Die Anattā-Erkenntnis des Buddho

 

Geöffnet sind die Tore des Unvergänglichen für die,
welche hören wollen.
                                                              Der Buddha

 

 

In Majjhima-Nikāya 35 können wir lesen:

„‘Was meint ihr, Mönche: Ist der Körper unvergänglich oder vergänglich?‘ – ‚Vergänglich, Herr!‘ – ‚Was aber vergänglich ist, ist das Leid bringend oder Freude bringend?‘ – ‚Leid bringend, Herr.‘ – ‚Was aber vergänglich, Leid bringend, dem Wechsel unterworfen ist, – kann man davon mit Recht behaupten: ‚Das gehört mir, das bin ich, das ist mein Selbst?‘ – ‚Wahrlich nicht, Herr.‘ – ‚Was meint ihr, Mönche: Ist die Empfindung, – ist die Wahrnehmung, – sind die Gemütstätigkeiten, – ist das Bewusstsein unvergänglich oder vergänglich?‘ – ‚Vergänglich, Herr!‘ – ‚Was aber vergänglich ist, ist das Leid bringend oder Freude bringend?‘ – ‚Leid bringend, Herr.‘ ‚Was aber vergänglich, Leid bringend, dem Wechsel unterworfen ist, – kann man davon mit Recht behaupten: ‚Das gehört mir, das bin ich, das ist mein Selbst?‘ – ‚Wahrlich nicht, Herr!‘ – ‚Darum, Mönche: Was es auch an körperlicher Form gibt, an Empfindung, an Wahrnehmung, an Gemütstätigkeiten, an Bewusstsein: Jede körperliche Form, jede Empfindung, jede Wahrnehmung, jede Gemütstätigkeit, jedes Bewusstsein ist der Wirklichkeit gemäß in vollkommener Weisheit also zu betrachten: Das gehört mir nicht, das bin ich nicht, das ist nicht mein Selbst. Also sehend, Mönche, wird der erlesene Jünger der körperlichen Form überdrüssig, wird er der Empfindung überdrüssig, der Wahrnehmung, der Gemütstätigkeiten, des Bewusstseins. Überdrüssig geworden wird er gleichmütig. Gleichmütig geworden löst er sich los – (von der körperlichen Form, von der Empfindung, der Wahrnehmung, den Gemütstätigkeiten und dem Bewusstsein) –. Im Erlösten steigt das Wissen auf: ‚Ich bin erlöst. Vernichtet ist die Wiedergeburt, zu Ende gelebt der heilige Wandel, ich habe getan, was mir zu tun oblag, ich habe nichts mehr mit dieser Ordnung der Dinge gemein‘.“

(Majjh. 35 u.v.a.)

 

 

Der Anattā-Vāda

Eine weitere Konsequenz der Unerkennbarkeit unseres eigentlichen Selbst[1] ist, dass ich, losgelöst von allem, was in Wahrheit nicht mein Selbst ist, schrankenlos, grenzenlos bin, indem alles Beschränkende, Begrenzende ja eben dem Bereich des Nicht-Selbst, d.h. des Erkennbaren, angehört:

„Befreit von der Körperlichkeit ist ein Vollendeter gar tief, unermesslich, unergründlich wie der Ozean“ (Sam. XLIV, 1).

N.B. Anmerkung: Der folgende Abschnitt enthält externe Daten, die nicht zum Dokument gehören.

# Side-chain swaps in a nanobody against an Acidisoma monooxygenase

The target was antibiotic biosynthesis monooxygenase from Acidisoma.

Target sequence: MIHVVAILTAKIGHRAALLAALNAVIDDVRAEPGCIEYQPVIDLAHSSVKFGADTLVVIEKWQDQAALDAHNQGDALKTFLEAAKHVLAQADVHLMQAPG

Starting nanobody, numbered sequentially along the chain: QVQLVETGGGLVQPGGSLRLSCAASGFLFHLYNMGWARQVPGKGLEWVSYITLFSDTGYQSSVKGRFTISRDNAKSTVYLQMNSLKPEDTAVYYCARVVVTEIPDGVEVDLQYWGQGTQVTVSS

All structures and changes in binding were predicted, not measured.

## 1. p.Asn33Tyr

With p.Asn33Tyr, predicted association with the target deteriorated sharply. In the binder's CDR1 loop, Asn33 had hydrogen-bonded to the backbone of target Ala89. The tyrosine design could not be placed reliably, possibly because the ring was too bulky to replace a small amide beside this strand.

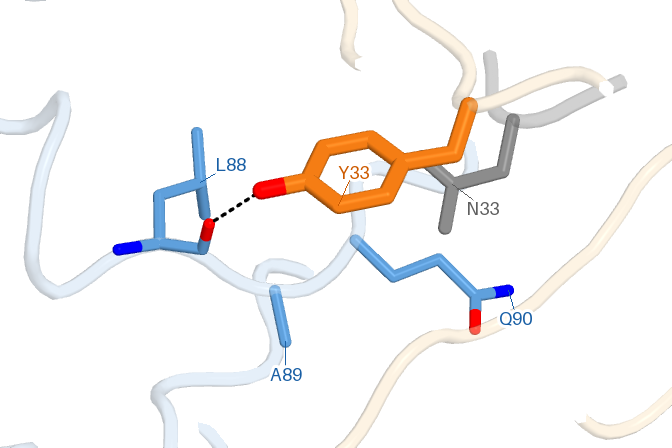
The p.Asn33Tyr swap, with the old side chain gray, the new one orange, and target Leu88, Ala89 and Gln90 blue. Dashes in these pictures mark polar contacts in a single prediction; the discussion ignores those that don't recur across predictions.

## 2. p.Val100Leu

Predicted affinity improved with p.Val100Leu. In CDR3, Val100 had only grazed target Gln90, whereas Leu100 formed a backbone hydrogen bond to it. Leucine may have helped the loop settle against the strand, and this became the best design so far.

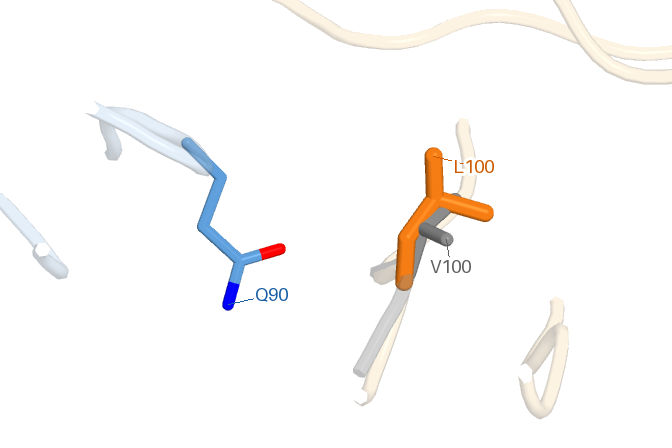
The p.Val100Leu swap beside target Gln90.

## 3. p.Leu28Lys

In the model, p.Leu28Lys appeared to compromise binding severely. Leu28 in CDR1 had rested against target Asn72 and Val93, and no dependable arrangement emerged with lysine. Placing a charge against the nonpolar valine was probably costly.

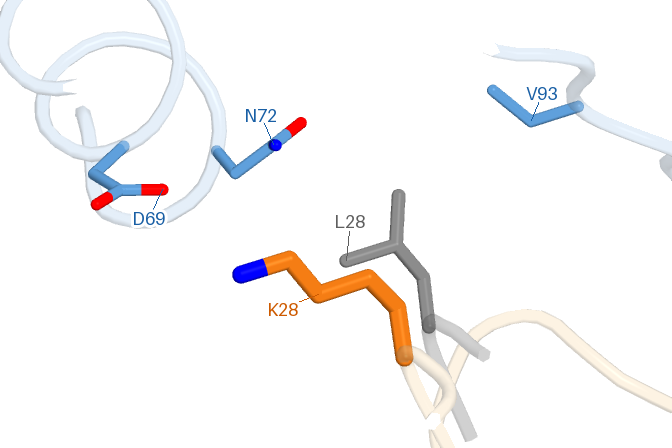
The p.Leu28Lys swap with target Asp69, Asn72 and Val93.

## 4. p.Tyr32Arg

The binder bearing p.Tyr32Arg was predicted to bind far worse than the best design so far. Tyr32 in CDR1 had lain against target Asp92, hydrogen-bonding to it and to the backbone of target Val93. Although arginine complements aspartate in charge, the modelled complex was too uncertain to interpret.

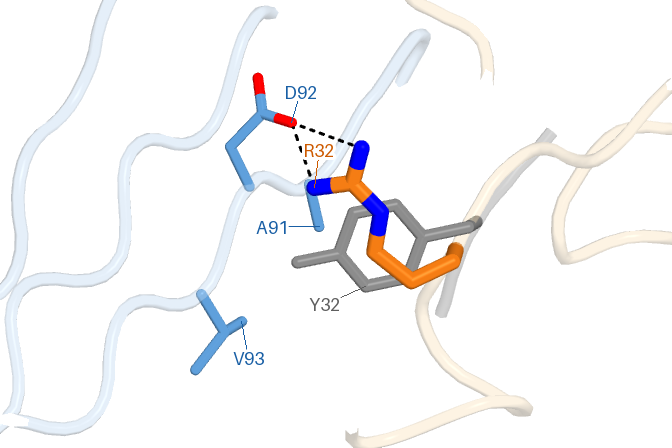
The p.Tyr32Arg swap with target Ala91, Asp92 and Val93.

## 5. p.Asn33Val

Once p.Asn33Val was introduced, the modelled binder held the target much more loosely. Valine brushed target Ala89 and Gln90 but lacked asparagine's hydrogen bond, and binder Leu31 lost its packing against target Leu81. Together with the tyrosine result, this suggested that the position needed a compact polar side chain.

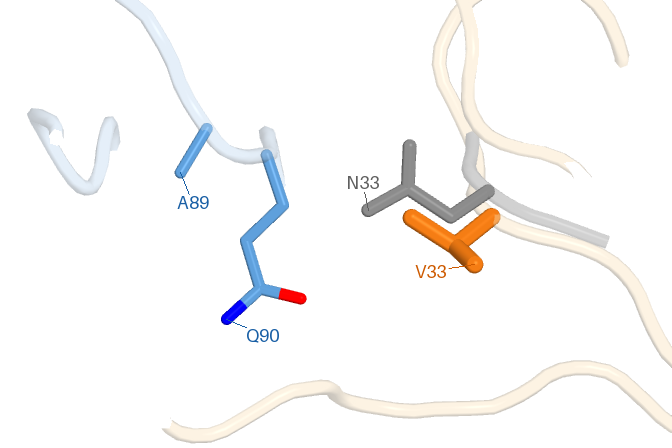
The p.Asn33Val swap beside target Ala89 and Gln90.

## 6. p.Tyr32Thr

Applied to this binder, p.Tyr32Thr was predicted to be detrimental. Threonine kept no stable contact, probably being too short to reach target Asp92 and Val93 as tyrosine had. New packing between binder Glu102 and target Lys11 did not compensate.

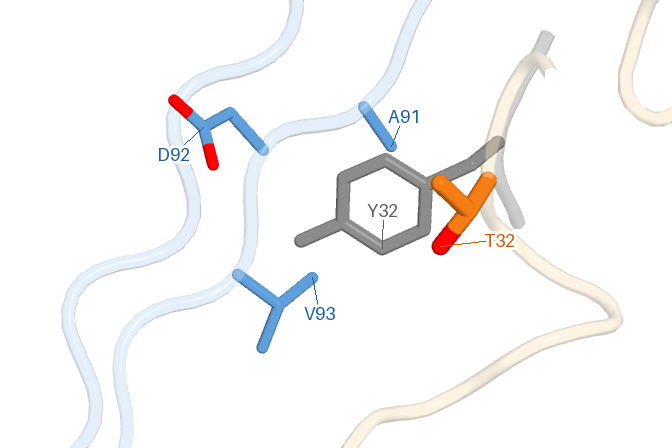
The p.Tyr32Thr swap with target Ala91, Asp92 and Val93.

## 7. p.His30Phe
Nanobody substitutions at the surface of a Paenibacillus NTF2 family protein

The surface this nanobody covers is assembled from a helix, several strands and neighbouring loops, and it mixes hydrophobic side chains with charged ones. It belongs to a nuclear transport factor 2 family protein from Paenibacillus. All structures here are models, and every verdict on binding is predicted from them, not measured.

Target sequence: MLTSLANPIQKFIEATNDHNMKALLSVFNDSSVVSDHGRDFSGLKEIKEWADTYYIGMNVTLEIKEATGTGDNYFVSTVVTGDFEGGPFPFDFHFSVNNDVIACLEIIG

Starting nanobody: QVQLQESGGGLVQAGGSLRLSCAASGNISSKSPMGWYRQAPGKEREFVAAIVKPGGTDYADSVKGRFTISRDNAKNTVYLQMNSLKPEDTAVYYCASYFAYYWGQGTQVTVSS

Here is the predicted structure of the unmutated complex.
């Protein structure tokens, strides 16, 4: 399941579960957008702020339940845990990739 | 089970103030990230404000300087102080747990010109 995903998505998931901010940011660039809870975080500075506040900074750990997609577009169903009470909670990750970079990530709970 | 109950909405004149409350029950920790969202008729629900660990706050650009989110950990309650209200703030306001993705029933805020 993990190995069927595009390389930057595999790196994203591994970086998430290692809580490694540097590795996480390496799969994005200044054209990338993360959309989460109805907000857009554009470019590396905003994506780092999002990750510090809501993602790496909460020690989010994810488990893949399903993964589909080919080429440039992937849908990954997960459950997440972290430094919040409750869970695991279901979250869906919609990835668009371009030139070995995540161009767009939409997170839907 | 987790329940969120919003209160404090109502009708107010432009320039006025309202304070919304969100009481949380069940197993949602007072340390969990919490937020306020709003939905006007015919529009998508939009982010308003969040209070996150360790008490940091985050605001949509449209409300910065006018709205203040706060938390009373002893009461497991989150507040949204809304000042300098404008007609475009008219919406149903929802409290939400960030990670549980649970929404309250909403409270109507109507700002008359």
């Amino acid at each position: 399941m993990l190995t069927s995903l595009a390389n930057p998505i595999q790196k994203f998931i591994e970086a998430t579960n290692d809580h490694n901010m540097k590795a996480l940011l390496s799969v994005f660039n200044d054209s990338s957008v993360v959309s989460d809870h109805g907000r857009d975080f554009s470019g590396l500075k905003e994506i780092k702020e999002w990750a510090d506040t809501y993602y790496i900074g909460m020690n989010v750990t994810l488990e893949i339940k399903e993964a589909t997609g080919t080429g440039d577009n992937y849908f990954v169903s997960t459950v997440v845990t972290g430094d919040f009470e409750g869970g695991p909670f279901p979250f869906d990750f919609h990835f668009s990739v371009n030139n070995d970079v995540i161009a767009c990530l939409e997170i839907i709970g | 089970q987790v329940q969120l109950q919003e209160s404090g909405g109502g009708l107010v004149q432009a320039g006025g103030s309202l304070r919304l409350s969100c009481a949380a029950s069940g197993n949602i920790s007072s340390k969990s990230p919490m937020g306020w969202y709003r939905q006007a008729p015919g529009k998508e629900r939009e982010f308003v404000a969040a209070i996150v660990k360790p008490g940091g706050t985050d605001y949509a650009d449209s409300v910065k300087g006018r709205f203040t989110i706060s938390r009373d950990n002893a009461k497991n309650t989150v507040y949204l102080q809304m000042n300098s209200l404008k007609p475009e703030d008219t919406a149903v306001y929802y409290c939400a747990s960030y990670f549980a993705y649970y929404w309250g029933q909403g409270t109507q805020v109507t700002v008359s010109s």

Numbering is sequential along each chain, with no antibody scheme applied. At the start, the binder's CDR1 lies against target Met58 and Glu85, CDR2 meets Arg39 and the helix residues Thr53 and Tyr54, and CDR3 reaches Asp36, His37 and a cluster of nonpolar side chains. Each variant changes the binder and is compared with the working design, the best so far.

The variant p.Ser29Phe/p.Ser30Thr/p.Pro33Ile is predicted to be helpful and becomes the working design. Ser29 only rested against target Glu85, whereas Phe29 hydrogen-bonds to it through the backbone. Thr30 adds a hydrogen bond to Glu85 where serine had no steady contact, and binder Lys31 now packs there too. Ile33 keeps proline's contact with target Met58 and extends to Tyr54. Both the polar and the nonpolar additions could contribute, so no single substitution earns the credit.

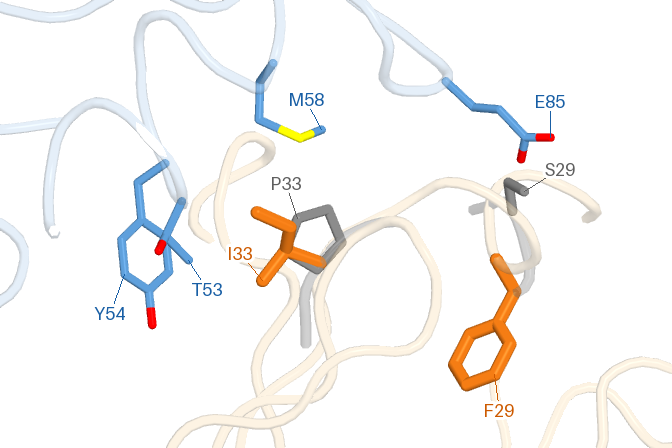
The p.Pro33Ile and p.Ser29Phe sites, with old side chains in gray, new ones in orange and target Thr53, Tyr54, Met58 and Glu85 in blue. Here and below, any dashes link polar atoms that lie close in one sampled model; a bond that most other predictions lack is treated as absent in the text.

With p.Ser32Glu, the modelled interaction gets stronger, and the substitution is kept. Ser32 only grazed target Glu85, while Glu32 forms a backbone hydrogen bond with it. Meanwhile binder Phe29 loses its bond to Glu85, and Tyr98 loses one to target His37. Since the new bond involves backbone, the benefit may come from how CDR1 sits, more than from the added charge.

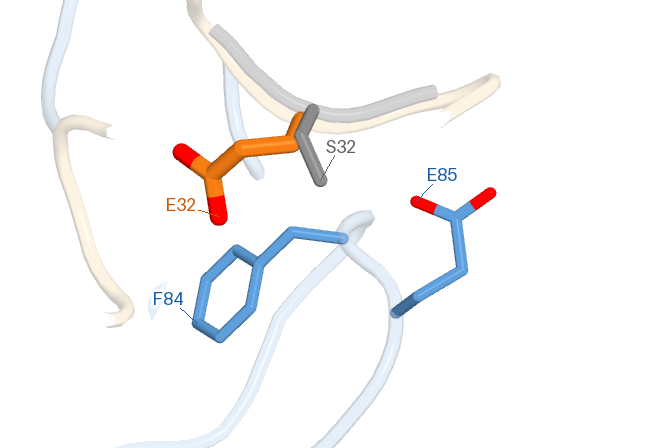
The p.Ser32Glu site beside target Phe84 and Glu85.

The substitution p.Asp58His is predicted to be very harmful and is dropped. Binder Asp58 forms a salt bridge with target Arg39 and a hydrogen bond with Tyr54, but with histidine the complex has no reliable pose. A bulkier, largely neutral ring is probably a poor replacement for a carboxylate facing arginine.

Die wichtigste praktische Konsequenz aber ist diese: Wenn mein eigentliches Selbst schlechterdings und absolut unerkennbar ist, dann ist also schon die Fragestellung: „Was bin ich? Was ist das Selbst?“ prinzipiell verkehrt, indem diese Frage ja bereits voraussetzt, dass der Attā im Bereich des Erkennbaren liege und deshalb in ihm auch zu finden sei. In der Tat hat ja auch der Vedānta, wie wir gesehen haben, den Ātman noch in diesem Bereich des Erkennbaren gesucht und auch gefunden:

„Er ist von Erkenntnisart, und was von Erkenntnisart ist, das zieht ihm nach“ (Brh.-Upan.).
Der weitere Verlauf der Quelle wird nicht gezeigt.